Legally, the Nordschleife is a public toll road. It also means that it’s the longest one-way street in the world. Today, the track is used both for motorsport events, including motorcycle and vintage car races, and for testing by automakers. It hosts sports prototype racing, a touring car championship and endurance races. The prototype racing also brought the absolute record of the track, when Stefan Bellof did a lap in 6 minutes, 11.13 seconds in qualification for 1,000 km endurance race in 1983, driving a Porsche 956C. His average speed was 202.073 km/h. He did another record in the race itself, doing a lap in 6:25.91.
The high point of the season is 24h Nürburgring race. And there’s culture, too. Since 1985, a Rock am Ring megafestival is held at the Nürburgring at the end of May/beginning of June. For motoring fans and petrolheads, though, the most important thing about the ring is that its tarmac is open to public during “Touristenfahrten” or “Tourist drives” which are held traditionally since the track was finished.

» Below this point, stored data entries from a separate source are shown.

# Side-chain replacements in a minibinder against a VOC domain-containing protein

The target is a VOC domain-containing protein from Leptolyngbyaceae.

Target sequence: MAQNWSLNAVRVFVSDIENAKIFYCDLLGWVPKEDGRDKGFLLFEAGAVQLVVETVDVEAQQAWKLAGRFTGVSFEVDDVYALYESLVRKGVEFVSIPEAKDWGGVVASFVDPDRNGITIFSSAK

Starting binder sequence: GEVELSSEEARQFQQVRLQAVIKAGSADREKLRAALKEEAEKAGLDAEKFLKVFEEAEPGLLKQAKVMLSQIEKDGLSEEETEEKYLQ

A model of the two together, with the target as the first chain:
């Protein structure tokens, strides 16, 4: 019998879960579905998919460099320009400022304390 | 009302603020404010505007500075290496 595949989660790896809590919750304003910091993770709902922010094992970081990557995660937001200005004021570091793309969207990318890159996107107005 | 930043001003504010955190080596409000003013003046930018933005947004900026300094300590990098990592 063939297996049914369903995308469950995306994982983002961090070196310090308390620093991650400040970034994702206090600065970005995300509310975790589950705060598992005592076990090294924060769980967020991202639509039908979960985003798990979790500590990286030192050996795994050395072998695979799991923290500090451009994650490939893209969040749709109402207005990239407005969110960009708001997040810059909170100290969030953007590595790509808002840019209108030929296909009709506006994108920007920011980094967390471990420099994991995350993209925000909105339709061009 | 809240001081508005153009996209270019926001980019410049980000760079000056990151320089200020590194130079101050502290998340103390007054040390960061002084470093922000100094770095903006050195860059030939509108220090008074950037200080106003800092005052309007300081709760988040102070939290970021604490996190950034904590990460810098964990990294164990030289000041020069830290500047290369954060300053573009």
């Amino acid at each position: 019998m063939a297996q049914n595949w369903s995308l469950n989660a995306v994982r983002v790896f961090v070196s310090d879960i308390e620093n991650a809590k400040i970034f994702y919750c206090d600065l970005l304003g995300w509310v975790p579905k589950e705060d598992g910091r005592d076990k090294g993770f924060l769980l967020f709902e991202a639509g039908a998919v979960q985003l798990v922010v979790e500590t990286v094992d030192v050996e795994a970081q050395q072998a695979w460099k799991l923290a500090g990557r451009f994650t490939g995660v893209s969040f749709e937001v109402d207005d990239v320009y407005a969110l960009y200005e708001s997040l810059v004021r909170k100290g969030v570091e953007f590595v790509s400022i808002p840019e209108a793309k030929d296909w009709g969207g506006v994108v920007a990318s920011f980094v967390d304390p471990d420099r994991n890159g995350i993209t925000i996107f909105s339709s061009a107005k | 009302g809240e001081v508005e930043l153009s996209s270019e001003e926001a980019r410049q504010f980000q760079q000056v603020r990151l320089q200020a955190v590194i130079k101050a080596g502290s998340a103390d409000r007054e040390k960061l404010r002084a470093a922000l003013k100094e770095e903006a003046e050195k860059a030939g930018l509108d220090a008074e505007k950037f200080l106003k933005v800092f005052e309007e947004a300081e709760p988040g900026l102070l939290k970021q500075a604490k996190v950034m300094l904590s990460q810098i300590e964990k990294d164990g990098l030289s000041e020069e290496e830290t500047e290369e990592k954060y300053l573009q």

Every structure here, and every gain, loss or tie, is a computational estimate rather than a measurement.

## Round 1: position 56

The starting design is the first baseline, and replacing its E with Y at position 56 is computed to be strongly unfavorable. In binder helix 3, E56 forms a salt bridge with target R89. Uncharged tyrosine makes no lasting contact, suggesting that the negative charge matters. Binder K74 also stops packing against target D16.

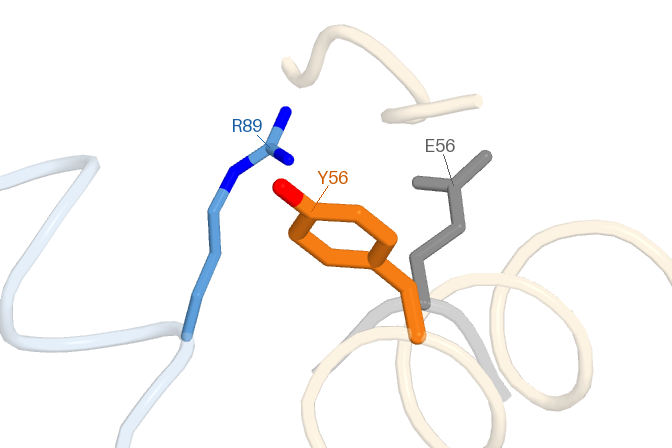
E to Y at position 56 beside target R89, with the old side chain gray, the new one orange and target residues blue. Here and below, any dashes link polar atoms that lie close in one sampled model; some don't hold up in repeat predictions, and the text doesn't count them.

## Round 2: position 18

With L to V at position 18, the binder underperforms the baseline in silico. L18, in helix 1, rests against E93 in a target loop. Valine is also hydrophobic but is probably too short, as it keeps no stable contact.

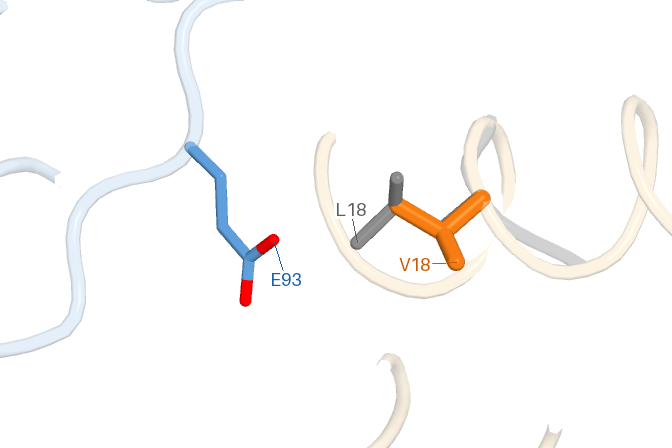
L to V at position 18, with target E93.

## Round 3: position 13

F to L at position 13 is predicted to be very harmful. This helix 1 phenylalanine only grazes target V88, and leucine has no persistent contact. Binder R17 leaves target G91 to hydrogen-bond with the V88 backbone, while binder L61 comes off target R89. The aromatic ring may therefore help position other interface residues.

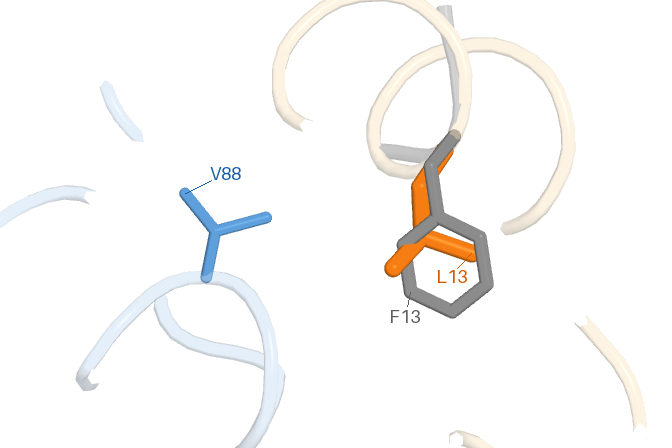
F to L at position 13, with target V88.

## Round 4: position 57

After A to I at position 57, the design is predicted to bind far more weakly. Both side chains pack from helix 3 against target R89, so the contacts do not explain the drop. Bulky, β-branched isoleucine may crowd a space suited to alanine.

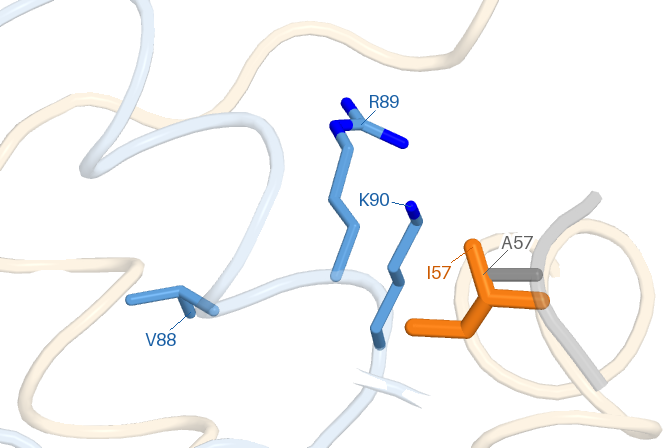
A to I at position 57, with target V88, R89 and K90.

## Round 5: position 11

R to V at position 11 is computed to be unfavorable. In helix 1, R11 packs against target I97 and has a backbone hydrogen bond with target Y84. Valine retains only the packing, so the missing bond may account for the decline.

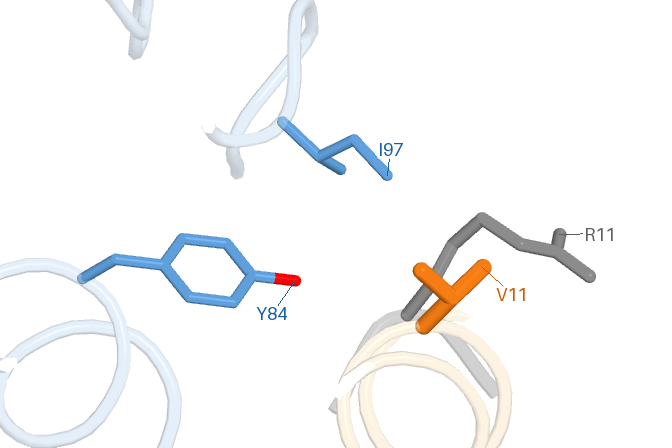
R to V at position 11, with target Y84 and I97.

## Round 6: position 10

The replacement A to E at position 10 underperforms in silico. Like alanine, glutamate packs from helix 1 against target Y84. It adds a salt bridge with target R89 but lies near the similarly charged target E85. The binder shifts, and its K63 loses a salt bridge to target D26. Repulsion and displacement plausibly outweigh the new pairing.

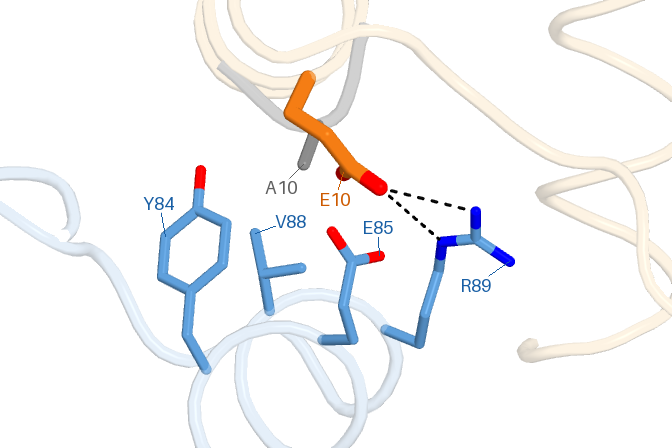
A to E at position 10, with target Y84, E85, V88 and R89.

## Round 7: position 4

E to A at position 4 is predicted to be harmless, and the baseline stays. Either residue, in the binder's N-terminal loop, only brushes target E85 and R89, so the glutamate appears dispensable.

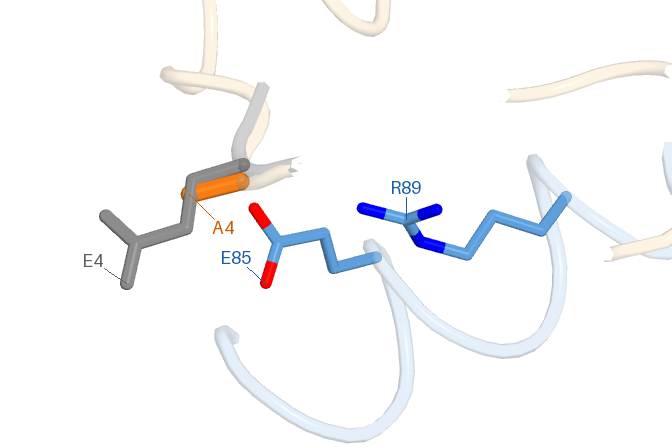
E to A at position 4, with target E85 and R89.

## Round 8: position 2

Before you go to a “tourist trip” to the Ring, it’s good to know a few things. The basic facts are that you’ll pay 25 EUR for one lap on workdays and 30 EUR on weekend, while the year-round ticket will cost you 1,900 EUR. It’s also good to know that the nickname “Green Hell” was given to Nordschleife by no one else but F1 champion Jackie Stewart. Reasons for the name are both location in forested hills, but also the difficulty, the danger and volatile weather. Jochen Rindt, the only “in memoriam” F1 champion in history (1970) said that “it’s very hard to race on Nürburgring, but very easy to die there”. His fatal crash happened in Imola, but even so, there’s no reason not to believe him. For what it’s worth, the list of the Ring’s victims is worth several thick volumes.

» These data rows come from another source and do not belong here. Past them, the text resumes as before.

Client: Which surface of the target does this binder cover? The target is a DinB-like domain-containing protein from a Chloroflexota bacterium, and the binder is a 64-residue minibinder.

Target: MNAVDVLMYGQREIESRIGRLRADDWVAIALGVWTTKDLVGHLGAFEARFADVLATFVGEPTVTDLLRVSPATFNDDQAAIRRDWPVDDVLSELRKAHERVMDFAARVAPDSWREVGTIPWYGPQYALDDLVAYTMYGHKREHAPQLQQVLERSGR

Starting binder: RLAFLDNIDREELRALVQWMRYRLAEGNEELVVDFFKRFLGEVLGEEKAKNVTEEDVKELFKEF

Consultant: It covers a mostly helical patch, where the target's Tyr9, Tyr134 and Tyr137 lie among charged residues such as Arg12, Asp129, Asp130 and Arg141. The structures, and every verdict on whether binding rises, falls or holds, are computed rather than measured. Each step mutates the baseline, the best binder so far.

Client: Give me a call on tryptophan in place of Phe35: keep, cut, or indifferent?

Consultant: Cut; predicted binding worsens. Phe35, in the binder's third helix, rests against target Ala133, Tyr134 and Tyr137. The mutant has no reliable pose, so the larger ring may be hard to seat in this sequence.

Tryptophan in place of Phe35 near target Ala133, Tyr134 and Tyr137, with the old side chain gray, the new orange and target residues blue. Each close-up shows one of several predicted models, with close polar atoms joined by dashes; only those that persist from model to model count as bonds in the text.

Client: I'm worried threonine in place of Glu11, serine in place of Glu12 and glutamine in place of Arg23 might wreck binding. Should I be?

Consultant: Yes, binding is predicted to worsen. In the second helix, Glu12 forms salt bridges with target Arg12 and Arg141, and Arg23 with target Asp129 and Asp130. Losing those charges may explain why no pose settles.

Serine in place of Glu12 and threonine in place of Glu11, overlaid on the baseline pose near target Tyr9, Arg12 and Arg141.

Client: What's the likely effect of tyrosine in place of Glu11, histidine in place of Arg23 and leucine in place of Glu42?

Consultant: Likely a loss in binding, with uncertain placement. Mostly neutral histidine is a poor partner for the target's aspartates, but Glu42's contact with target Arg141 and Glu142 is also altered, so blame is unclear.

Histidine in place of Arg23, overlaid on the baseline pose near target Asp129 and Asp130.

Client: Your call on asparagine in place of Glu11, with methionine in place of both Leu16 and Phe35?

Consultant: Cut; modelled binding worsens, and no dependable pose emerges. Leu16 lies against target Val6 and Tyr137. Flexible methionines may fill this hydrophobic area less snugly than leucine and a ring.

Despite the scary reputation of the track, the adrenaline experiences you can have even with a production sports car, lure tens of thousands drivers each year to try their luck more or less successfully. The less lucky attempts make for hours of YouTube videos – you only need to put something like “Nürburgring Epic Fail Crash Compilation” into YouTube search. If you want to become a star of the YouTube videos yourself, keep in mind a few things. On the Ring, the car insurance does not apply and you will also pay for the damage on the barriers, the tow service and the time the track is closed because of your crash. And you will pay on the spot, in cash. There are no discounts of “student prices” under the Nürburg castle.
And the other Czech marks on the Ring we mentioned earlier? The first was left by legendary Czech racer Eliška Junková, who won her class of the Germany GP in 1927, driving a Bugatti Tipo 35. The second one is much sadder and also connected to Junek family. On 15thJuly 1928, Čeněk Junek, husband of Eliška Junková, died here after a crash with another Bugatti Tipo 35B. He was the first racer to lose his life on the circuit. Unfotunately, he was far from the last. So let’s just be glad that the fight for motorsport safety was fruitful and today, both track racing and rallying is much safer and fatal accidents are rare exceptions, not the rule.